Oscurece mi amor. Los faros del auto están encendidos e iluminan la ruta. En aquellos años el asfalto terminaba justo a la altura del pueblo. Después el camino era de tierra y cuando llovía se transformaba en un lodazal y los autos se empantanaban o se deslizaban hacia los zanjones. Recuerdo haber visto a los camioneros colocar cadenas en las ruedas para poder transitar y a los hombres a la orilla de la ruta con sus pilotos enormes y sus botas de goma gesticulando y moviéndose agobiados por el barro y la desazón. Entonces el acceso a mi pueblo no era por donde todos entran ahora, es decir, por una avenida arbolada, sino por el viejo cementerio que es por donde vamos a entrar nosotros.
Me han dicho que mi pueblo ha cambiado, que ahora es una ciudad, que cuando vaya no lo voy a conocer. Es probable. Han pasado más de veinte años desde que me fui y los cambios deben de haber sido importantes. Sin embargo, estoy seguro –no sé por qué- que en lo fundamental, en lo que verdaderamente interesa, mi pueblo sigue siendo el mismo. Sé que cuando me pare en esa esquina de la plaza que quiero que conozcas, en esa esquina donde me dijeron que aún está el bar que frecuentaba todas las mañanas y todas las noches, sabré definitivamente que todo sigue igual. Bastará para ello que mire hacia el sur, hacia la línea de luces que entonces conducían a mi casa, para saber que si bien el tiempo ha transcurrido, todo está como entonces, por más que mi casa no exista, por más que mi madre ya no me esté esperando con la cena preparada, por más que desde la ventana de mi dormitorio ya no se pueda contemplar el follaje de los árboles iluminados por la luz de la luna y por más que yo ya no sea un niño.

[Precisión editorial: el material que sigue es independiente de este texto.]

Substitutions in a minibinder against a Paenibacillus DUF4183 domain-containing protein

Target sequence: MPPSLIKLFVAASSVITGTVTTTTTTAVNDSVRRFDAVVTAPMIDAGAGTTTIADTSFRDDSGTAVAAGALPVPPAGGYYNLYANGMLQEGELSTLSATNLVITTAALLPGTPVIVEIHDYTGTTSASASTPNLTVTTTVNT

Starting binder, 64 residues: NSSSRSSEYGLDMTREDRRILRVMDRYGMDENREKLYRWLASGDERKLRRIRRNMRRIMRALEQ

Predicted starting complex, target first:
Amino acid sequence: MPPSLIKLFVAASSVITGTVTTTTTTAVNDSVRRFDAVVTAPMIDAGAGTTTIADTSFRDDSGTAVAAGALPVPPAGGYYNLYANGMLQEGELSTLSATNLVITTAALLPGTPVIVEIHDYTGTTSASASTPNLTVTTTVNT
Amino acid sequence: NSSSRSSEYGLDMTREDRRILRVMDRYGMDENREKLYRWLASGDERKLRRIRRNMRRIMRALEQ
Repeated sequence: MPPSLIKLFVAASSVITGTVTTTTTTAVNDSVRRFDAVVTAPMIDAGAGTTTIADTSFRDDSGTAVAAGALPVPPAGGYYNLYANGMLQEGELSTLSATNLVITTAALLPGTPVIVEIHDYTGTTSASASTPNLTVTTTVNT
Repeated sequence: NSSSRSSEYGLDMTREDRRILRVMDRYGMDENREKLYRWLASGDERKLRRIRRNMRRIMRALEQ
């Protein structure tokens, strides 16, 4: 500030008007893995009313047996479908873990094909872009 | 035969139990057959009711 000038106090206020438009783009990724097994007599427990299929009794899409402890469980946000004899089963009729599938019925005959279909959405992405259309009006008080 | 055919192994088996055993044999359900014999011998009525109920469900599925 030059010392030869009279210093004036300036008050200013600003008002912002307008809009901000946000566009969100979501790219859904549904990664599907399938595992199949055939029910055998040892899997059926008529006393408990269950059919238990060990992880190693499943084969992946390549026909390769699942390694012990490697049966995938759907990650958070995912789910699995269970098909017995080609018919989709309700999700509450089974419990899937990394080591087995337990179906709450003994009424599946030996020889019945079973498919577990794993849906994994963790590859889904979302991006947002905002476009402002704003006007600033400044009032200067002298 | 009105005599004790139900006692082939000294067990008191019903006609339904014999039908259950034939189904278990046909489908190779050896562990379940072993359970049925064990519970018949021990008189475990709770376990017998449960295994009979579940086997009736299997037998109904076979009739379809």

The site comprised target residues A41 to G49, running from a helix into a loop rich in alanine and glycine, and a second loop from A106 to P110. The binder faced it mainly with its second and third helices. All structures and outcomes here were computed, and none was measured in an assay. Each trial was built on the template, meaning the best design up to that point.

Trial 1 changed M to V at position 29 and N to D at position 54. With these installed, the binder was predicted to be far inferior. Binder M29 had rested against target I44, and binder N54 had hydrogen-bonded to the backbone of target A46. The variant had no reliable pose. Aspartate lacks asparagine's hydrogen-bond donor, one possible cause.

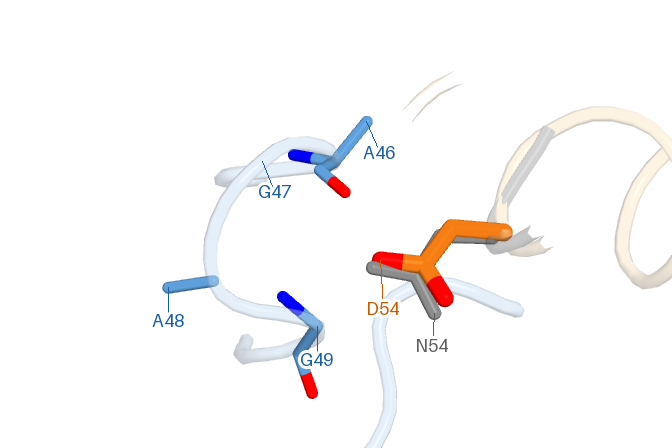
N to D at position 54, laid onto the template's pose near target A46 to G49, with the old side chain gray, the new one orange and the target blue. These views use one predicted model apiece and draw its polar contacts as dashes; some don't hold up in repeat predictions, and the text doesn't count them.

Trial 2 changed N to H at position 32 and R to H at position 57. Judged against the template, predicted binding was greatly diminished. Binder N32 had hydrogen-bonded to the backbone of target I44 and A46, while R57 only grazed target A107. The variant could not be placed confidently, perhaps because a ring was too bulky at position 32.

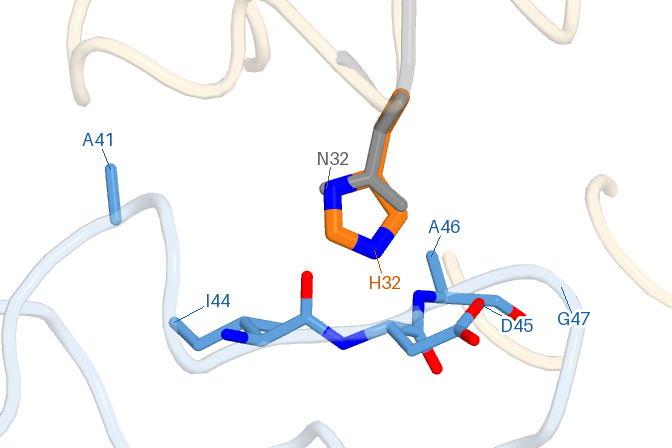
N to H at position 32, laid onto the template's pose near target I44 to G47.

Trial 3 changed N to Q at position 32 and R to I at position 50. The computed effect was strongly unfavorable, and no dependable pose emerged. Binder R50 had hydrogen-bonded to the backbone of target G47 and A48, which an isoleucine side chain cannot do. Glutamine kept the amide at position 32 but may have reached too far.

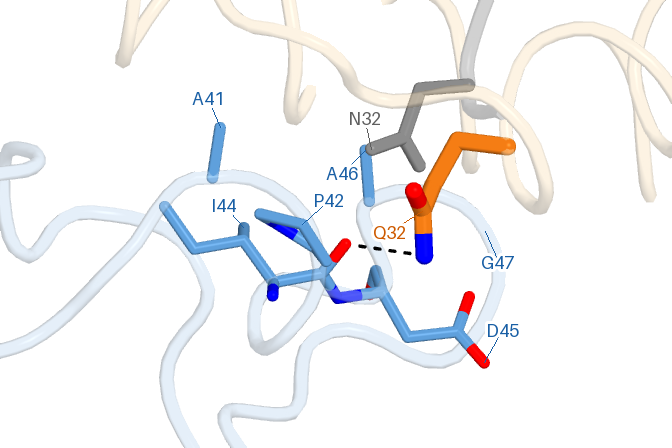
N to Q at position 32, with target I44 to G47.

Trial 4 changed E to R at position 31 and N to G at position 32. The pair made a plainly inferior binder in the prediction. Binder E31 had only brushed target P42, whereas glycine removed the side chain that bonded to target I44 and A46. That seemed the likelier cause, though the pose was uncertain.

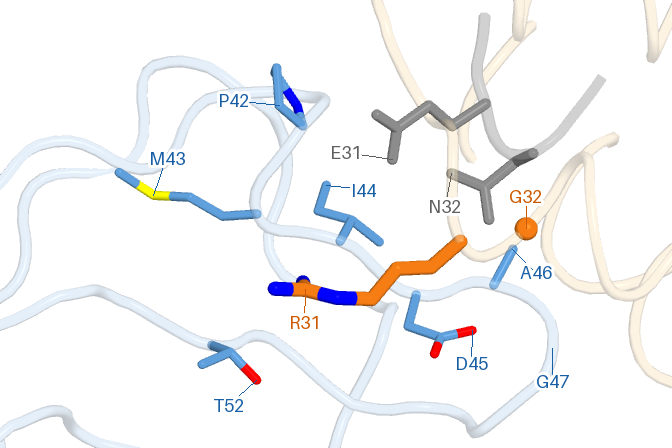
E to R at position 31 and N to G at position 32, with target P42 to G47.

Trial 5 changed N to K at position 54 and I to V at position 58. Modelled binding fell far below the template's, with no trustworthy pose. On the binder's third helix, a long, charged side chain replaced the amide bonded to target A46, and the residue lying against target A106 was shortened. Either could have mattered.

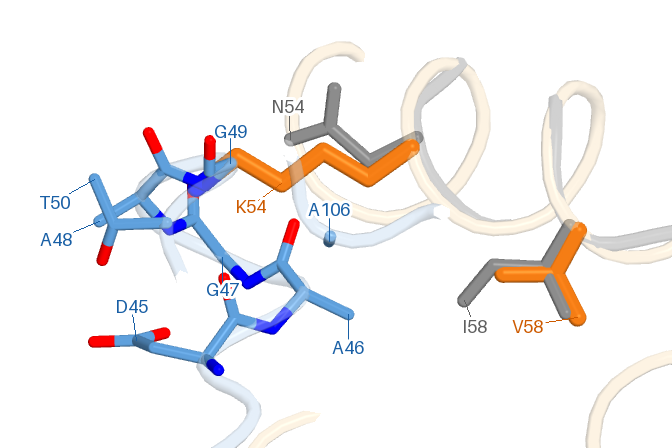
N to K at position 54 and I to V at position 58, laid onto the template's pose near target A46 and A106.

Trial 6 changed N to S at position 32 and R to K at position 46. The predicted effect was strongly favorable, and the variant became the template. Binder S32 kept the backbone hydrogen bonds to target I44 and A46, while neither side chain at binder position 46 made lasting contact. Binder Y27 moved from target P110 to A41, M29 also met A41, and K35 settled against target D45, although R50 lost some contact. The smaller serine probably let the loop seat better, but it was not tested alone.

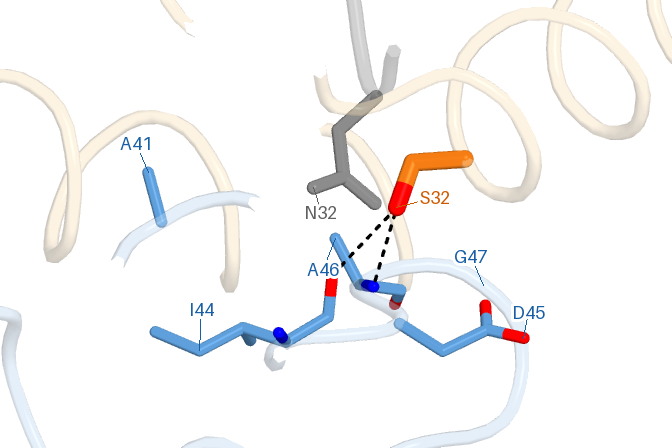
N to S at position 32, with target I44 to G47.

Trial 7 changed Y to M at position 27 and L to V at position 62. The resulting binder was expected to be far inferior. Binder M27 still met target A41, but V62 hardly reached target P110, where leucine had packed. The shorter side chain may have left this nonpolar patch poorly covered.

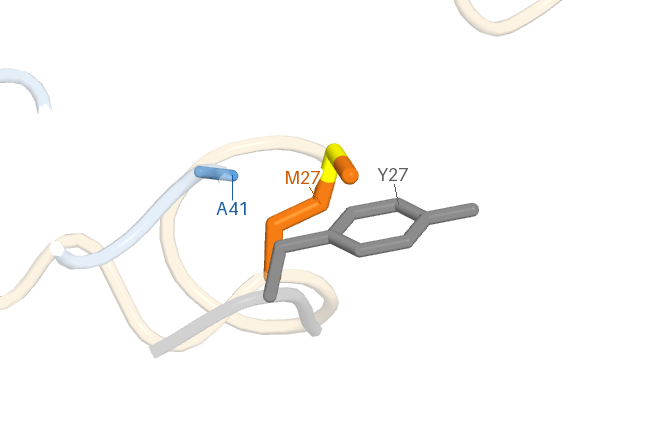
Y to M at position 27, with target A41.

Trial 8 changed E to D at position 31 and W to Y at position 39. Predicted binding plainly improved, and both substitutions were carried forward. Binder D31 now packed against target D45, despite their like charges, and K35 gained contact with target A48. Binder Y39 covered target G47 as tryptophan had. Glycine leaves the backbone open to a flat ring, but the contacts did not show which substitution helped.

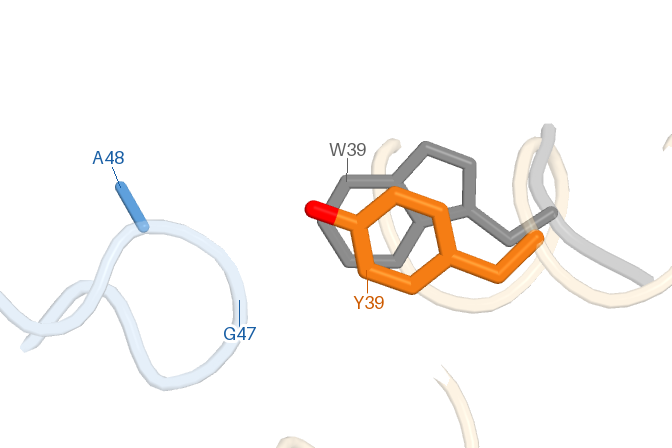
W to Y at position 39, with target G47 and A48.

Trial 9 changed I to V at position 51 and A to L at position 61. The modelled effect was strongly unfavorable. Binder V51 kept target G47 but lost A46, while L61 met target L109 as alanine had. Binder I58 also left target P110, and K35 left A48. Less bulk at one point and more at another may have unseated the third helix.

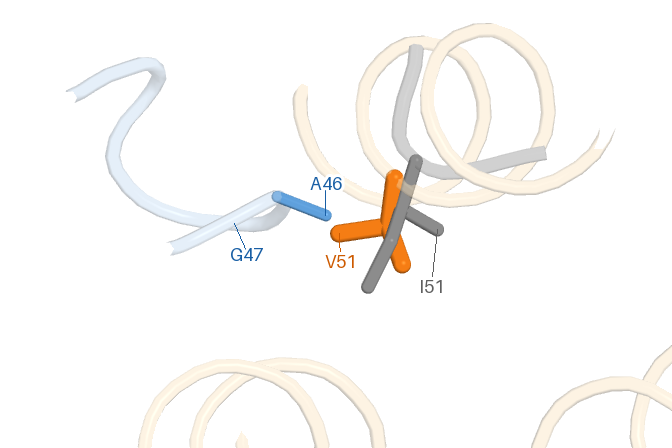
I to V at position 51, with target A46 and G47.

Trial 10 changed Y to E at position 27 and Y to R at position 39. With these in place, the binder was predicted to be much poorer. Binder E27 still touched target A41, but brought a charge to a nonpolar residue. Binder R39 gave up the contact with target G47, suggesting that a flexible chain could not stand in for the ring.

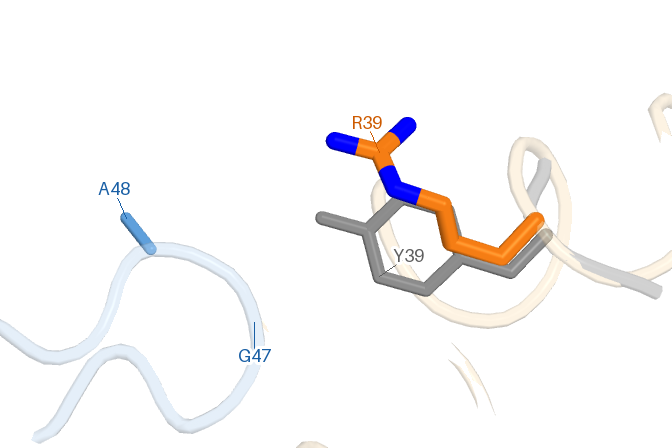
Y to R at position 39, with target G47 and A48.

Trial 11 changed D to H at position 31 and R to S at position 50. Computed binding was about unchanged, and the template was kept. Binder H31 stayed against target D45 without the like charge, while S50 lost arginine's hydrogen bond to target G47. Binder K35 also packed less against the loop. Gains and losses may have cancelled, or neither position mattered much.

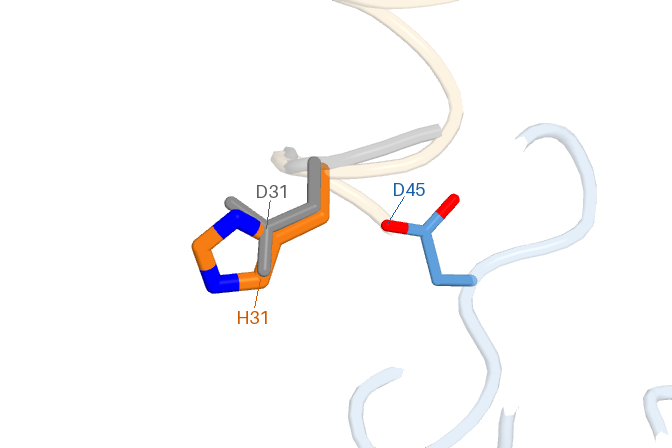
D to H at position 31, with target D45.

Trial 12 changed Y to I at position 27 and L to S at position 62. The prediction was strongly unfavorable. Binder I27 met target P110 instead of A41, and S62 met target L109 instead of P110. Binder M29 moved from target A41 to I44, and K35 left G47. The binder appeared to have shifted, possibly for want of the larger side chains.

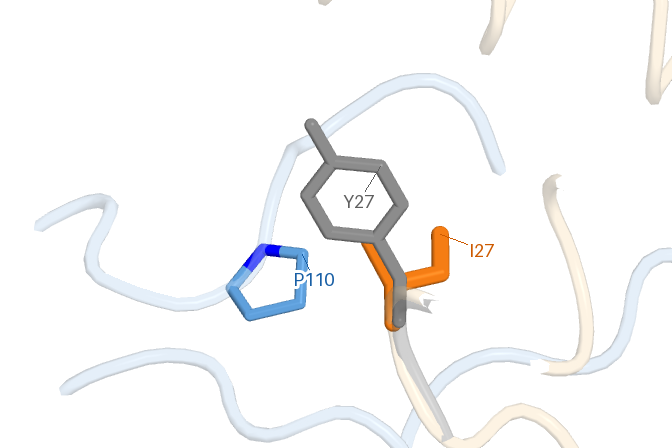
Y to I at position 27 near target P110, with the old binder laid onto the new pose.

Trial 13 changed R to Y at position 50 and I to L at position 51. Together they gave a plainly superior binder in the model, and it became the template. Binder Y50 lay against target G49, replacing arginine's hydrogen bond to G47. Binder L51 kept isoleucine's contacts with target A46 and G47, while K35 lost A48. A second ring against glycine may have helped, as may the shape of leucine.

Ya estamos cerca. Nadie sabe de mi regreso. Tampoco creo que a nadie le interese. Vamos a entrar a mi pueblo como dos forasteros o como una pareja de enamorados en su luna de miel. Y nos vamos a alojar en el mejor hotel porque nos mereceos ese lujo. Después saldremos a caminar sabiendo que nosotros podemos ser felices en cualquier parte, pero una caminata por las calles solitarias de mi pueblo tiene un sabor distinto, un sabor que ahora necesito compartir con vos.